The boy grabbed the pen and began to write.
Watching over his shoulder intently, Darcy saw an L.
After that, there were only unintelligible scribbles.
He took a deep breath, and then applied himself to the paper again.
More scribbles.
Suddenly he was stabbing angrily at the paper, tearing holes in it with the pen.
“It’s okay, buddy, don’t worry about it. You’ve been through a lot and something’s got you all mixed up. That’s all. We’ll figure it out,” she told him in a low, calm voice.
He dropped the pen on the table and collapsed against her side again, leaning against her with his eyes shut, his small body warm against her.
Finn leaned forward.
“Hey, it looks like you started by making an L. Does your name start with an L?” he asked the boy.
The kid just stared, like he didn’t understand.
“What are some L names for boys?” he asked Darcy.
She didn’t respond, not sure if they were going to upset the boy further.
“Is it Liam?” Finn asked.
The kid shook his head.
“Labron?” Finn offered.
“
Labron?”
Darcy asked Finn.
“What?” Finn said.
“Is it Logan?” Darcy asked, unable to stop herself. Logan was a very popular name.
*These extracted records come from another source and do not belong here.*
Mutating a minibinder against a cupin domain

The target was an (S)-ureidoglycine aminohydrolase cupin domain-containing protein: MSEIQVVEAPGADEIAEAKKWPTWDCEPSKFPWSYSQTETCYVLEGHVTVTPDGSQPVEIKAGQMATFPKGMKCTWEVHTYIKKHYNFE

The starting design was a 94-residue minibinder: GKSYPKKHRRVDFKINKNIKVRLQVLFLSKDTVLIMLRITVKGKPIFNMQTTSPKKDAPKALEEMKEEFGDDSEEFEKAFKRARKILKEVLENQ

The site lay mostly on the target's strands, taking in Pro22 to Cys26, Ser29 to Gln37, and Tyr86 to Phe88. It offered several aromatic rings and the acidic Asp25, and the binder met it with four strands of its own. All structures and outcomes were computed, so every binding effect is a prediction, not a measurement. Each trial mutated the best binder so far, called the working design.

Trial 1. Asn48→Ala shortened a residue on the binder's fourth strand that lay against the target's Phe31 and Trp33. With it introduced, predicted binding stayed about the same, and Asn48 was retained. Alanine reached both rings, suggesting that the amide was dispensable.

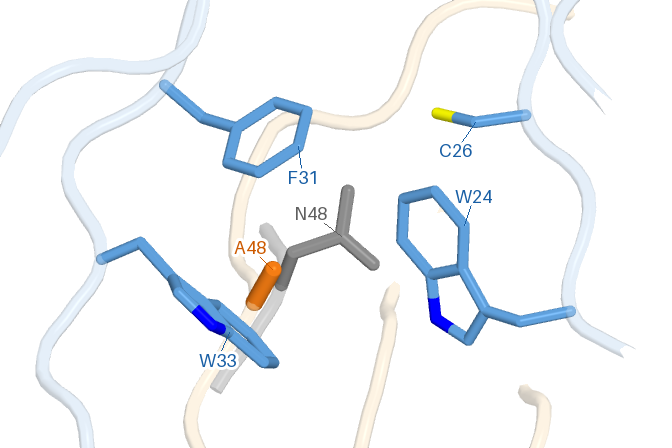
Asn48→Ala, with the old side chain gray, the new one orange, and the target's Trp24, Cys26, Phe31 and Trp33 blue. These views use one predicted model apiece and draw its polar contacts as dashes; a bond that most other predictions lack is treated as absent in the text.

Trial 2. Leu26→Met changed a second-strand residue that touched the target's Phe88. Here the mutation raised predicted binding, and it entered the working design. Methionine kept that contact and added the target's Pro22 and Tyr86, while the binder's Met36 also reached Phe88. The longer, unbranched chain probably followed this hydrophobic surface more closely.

The boy smiled and shook his head. He was getting interested.
“Linus?” Finn asked. “Leonardo?”
“You are terrible at this,” Darcy told Finn.
The boy put his right hand over his mouth and breathed heavily.
“Is he okay?” Finn asked.
“I think he’s trying to give us a clue,” Darcy replied thoughtfully.
The boy’s dancing eyes told her she was right.
“It sounds like he’s scuba diving,” Finn ventured.
“No! He sounds like Darth Vader,” Darcy said, surprised she hadn’t picked up on it immediately.
The boy nodded and made the breathing sound again.
“Your name is Darth Vader?” Finn asked incredulously.
The kid just stared at him.
“Anakin?” Darcy offered. “No. L. Luke!”
The kid banged on the table so hard their coffee cups jingled and nearly jumped out of his seat with excitement, nodding his head up and down and smiling.
“Nice. Well don’t worry, Luke, I’m not going to let any more bad stuff happen to you,” Darcy assured him.
“
We’re
not going to let anymore bad stuff happen,” Finn corrected.
Darcy smiled at Finn, noticing that his handsomeness was actually in line with his good sense - not in opposition to it as she had thought before.
The boy threw his arms around her, squeezing her tightly and burying his face in her neck. She hadn’t expected it, but the gesture made her feel terrific. This
was
worth losing her job over. Totally.
Darcy was definitely her mother’s daughter.
The front door to the diner opened. A tall man in a suit stepped in and looked around.